> Problem description:
Please reproduce exactly the lines that begin the listing below, up to and including the line where "Predicted starting complex, target" occurs.

> Records to process:
※

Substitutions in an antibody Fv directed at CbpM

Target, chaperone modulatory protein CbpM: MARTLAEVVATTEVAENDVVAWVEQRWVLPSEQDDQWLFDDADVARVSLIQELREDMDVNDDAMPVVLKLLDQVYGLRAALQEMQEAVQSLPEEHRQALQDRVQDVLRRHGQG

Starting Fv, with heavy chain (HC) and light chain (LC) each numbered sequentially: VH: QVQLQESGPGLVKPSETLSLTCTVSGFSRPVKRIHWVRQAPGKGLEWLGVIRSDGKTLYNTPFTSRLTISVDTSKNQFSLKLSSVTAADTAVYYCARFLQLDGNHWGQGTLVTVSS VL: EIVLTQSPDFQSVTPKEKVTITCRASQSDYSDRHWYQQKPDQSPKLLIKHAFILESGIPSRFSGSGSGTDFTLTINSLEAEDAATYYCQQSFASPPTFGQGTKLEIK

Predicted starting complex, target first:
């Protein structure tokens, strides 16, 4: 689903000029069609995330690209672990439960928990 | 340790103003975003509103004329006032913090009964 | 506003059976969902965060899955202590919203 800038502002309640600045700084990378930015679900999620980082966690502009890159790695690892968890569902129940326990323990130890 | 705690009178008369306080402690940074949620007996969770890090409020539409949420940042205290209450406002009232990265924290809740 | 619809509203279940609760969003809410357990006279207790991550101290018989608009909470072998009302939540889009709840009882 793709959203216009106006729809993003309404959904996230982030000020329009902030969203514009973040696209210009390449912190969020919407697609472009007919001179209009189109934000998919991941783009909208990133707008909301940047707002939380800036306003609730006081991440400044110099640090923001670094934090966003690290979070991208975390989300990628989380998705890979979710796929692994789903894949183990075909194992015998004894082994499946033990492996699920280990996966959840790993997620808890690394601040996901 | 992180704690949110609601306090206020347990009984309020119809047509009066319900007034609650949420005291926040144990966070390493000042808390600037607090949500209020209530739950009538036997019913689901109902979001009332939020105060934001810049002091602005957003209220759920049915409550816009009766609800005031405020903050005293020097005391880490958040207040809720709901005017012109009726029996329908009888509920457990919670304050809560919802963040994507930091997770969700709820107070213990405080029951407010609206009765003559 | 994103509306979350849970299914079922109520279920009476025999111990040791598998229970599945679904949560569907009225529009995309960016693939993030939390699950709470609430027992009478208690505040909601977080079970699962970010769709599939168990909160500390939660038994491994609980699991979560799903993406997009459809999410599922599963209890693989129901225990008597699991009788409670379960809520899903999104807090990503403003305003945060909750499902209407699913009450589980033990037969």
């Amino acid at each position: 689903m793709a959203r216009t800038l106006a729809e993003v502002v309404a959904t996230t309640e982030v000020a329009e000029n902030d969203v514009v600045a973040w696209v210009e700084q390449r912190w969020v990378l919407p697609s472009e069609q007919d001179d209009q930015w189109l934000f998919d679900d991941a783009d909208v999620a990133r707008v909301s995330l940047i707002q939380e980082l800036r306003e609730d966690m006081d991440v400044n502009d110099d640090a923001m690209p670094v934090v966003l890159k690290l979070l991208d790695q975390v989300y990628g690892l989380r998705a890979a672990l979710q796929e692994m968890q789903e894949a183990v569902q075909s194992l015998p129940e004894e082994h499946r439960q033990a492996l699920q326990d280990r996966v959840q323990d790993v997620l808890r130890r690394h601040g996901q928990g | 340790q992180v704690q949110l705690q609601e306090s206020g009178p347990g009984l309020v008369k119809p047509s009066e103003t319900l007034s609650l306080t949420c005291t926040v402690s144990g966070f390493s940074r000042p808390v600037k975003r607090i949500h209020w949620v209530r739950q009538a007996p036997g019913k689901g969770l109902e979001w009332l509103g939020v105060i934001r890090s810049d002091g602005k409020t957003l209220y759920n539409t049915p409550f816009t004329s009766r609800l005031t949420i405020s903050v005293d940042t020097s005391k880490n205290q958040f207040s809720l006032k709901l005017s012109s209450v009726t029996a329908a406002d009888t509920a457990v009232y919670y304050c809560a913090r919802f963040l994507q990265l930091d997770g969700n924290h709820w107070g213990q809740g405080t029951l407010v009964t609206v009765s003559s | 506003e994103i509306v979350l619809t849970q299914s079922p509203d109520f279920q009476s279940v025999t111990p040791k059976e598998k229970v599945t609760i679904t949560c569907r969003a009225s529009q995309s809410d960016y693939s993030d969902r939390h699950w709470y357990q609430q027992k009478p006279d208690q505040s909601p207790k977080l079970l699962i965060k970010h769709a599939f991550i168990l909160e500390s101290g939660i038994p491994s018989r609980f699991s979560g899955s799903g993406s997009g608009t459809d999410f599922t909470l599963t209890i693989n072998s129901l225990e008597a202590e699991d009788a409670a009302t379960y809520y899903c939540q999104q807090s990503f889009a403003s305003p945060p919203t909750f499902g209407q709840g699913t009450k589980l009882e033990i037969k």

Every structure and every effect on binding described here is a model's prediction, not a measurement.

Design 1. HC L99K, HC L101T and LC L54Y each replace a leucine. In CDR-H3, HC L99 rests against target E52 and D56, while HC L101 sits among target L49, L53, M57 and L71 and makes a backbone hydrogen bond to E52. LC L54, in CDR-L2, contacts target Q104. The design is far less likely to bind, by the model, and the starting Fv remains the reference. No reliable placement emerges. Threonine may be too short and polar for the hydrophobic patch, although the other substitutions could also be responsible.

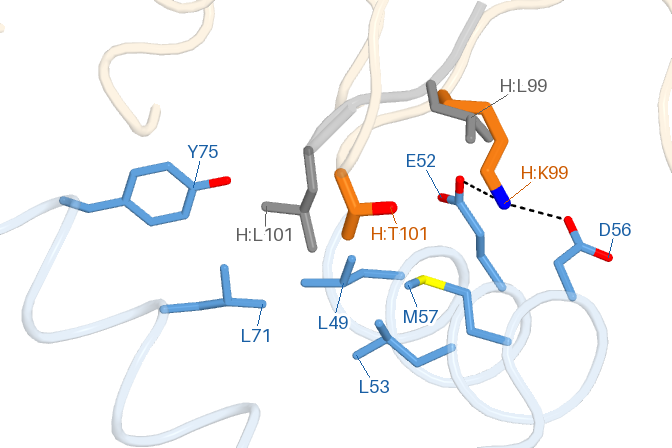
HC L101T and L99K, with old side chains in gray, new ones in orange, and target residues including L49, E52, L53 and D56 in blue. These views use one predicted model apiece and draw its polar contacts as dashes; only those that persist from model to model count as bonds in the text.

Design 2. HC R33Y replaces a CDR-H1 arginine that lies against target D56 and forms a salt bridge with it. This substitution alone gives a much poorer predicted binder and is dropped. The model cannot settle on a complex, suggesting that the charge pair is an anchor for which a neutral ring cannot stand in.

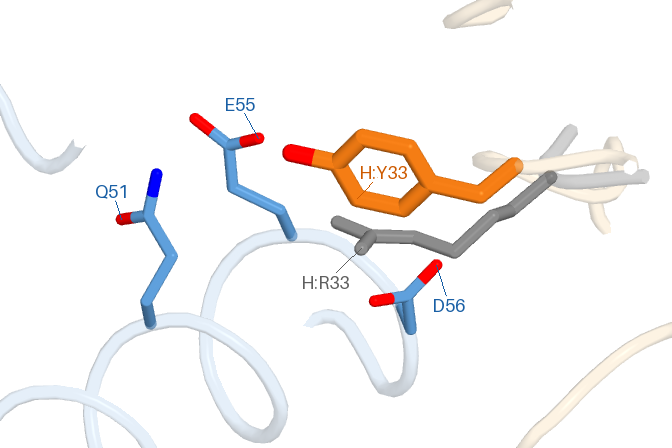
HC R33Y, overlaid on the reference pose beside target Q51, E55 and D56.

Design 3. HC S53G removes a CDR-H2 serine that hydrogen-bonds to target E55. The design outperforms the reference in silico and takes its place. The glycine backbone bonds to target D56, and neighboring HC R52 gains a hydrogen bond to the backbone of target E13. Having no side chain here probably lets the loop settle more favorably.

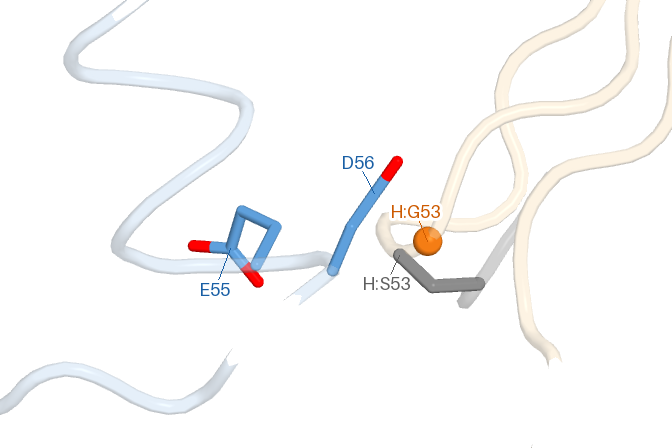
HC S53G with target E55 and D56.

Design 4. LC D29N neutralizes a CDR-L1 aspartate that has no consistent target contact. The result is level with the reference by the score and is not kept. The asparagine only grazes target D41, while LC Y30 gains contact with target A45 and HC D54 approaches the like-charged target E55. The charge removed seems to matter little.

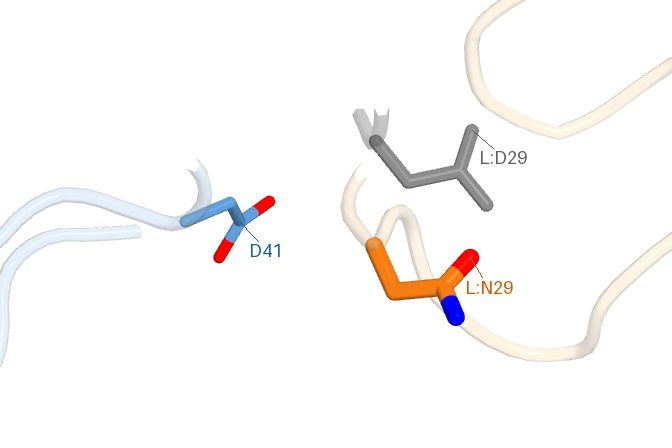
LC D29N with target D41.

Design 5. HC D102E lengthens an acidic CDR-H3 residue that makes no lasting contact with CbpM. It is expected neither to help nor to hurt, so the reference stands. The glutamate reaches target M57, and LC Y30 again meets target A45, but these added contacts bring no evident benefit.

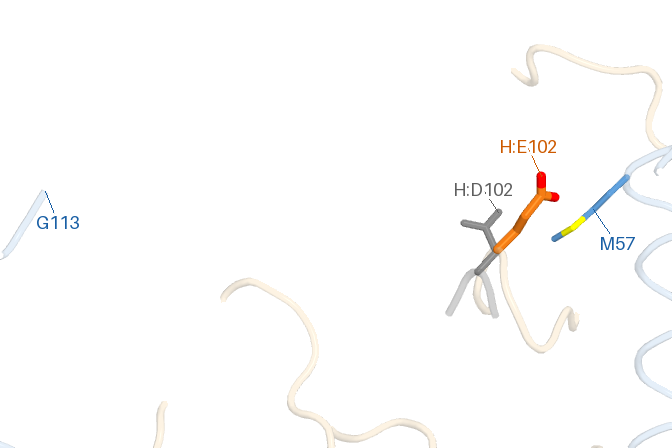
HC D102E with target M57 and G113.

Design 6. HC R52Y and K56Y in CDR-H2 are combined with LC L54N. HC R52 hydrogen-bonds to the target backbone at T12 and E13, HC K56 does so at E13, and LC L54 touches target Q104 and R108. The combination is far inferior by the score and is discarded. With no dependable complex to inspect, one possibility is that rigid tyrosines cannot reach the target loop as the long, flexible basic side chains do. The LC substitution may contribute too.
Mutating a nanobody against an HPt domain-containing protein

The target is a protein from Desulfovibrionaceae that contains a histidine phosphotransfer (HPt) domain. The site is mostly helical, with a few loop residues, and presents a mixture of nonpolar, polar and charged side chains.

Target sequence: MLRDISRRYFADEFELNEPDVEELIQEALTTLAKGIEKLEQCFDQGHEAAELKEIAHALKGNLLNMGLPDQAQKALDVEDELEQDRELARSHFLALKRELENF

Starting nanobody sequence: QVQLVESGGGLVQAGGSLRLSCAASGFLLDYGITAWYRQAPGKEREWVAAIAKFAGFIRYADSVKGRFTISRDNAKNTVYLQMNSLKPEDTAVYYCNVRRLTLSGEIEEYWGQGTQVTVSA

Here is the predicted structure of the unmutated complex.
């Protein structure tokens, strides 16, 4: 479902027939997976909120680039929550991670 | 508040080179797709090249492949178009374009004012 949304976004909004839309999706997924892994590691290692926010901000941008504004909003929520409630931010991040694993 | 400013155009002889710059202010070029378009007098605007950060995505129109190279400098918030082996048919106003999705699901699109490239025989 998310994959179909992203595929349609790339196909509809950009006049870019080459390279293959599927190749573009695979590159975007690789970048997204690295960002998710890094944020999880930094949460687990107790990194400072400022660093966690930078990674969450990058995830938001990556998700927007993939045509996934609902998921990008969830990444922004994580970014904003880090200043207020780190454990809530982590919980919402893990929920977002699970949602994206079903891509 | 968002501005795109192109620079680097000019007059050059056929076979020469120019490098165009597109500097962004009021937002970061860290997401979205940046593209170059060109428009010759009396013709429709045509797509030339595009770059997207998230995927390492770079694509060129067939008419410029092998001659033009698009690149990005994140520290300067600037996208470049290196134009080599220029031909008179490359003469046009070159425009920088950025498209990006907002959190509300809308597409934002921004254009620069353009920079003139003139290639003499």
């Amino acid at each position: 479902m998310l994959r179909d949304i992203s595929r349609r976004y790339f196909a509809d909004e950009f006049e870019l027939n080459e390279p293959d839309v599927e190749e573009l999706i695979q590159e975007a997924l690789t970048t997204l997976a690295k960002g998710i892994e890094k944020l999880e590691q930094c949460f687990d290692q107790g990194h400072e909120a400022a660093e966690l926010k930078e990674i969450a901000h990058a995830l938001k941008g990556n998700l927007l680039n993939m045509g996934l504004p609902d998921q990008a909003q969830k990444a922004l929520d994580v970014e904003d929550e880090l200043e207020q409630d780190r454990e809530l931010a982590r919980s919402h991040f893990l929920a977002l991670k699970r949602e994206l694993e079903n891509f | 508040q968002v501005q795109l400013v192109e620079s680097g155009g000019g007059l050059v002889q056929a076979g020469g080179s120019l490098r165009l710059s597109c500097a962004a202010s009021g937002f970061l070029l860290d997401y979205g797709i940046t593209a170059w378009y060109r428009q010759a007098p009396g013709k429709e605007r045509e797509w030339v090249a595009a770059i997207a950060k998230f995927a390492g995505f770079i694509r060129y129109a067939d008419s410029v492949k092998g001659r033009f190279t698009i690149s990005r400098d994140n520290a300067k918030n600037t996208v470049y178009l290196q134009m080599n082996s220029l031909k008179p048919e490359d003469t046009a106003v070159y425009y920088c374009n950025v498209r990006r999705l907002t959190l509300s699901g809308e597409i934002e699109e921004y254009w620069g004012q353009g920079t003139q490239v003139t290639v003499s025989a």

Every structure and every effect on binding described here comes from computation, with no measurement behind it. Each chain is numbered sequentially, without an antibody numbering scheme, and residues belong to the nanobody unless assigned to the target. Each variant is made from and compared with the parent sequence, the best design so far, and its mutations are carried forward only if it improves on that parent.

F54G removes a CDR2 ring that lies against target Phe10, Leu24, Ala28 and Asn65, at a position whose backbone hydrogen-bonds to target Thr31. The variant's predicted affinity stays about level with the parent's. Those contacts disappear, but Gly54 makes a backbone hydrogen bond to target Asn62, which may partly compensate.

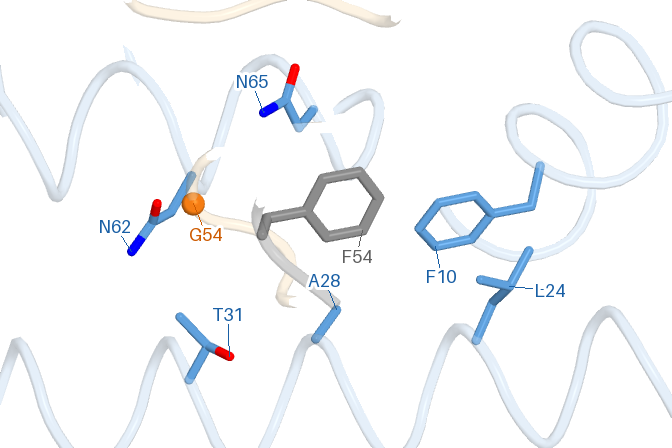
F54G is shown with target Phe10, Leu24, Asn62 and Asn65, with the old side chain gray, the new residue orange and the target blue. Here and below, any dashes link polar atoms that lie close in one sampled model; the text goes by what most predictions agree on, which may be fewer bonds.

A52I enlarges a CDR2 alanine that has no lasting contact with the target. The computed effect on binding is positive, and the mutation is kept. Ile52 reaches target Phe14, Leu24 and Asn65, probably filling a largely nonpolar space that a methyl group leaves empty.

※

> Written answer:
Substitutions in an antibody Fv directed at CbpM

Target, chaperone modulatory protein CbpM: MARTLAEVVATTEVAENDVVAWVEQRWVLPSEQDDQWLFDDADVARVSLIQELREDMDVNDDAMPVVLKLLDQVYGLRAALQEMQEAVQSLPEEHRQALQDRVQDVLRRHGQG

Starting Fv, with heavy chain (HC) and light chain (LC) each numbered sequentially: VH: QVQLQESGPGLVKPSETLSLTCTVSGFSRPVKRIHWVRQAPGKGLEWLGVIRSDGKTLYNTPFTSRLTISVDTSKNQFSLKLSSVTAADTAVYYCARFLQLDGNHWGQGTLVTVSS VL: EIVLTQSPDFQSVTPKEKVTITCRASQSDYSDRHWYQQKPDQSPKLLIKHAFILESGIPSRFSGSGSGTDFTLTINSLEAEDAATYYCQQSFASPPTFGQGTKLEIK

Predicted starting complex, target first:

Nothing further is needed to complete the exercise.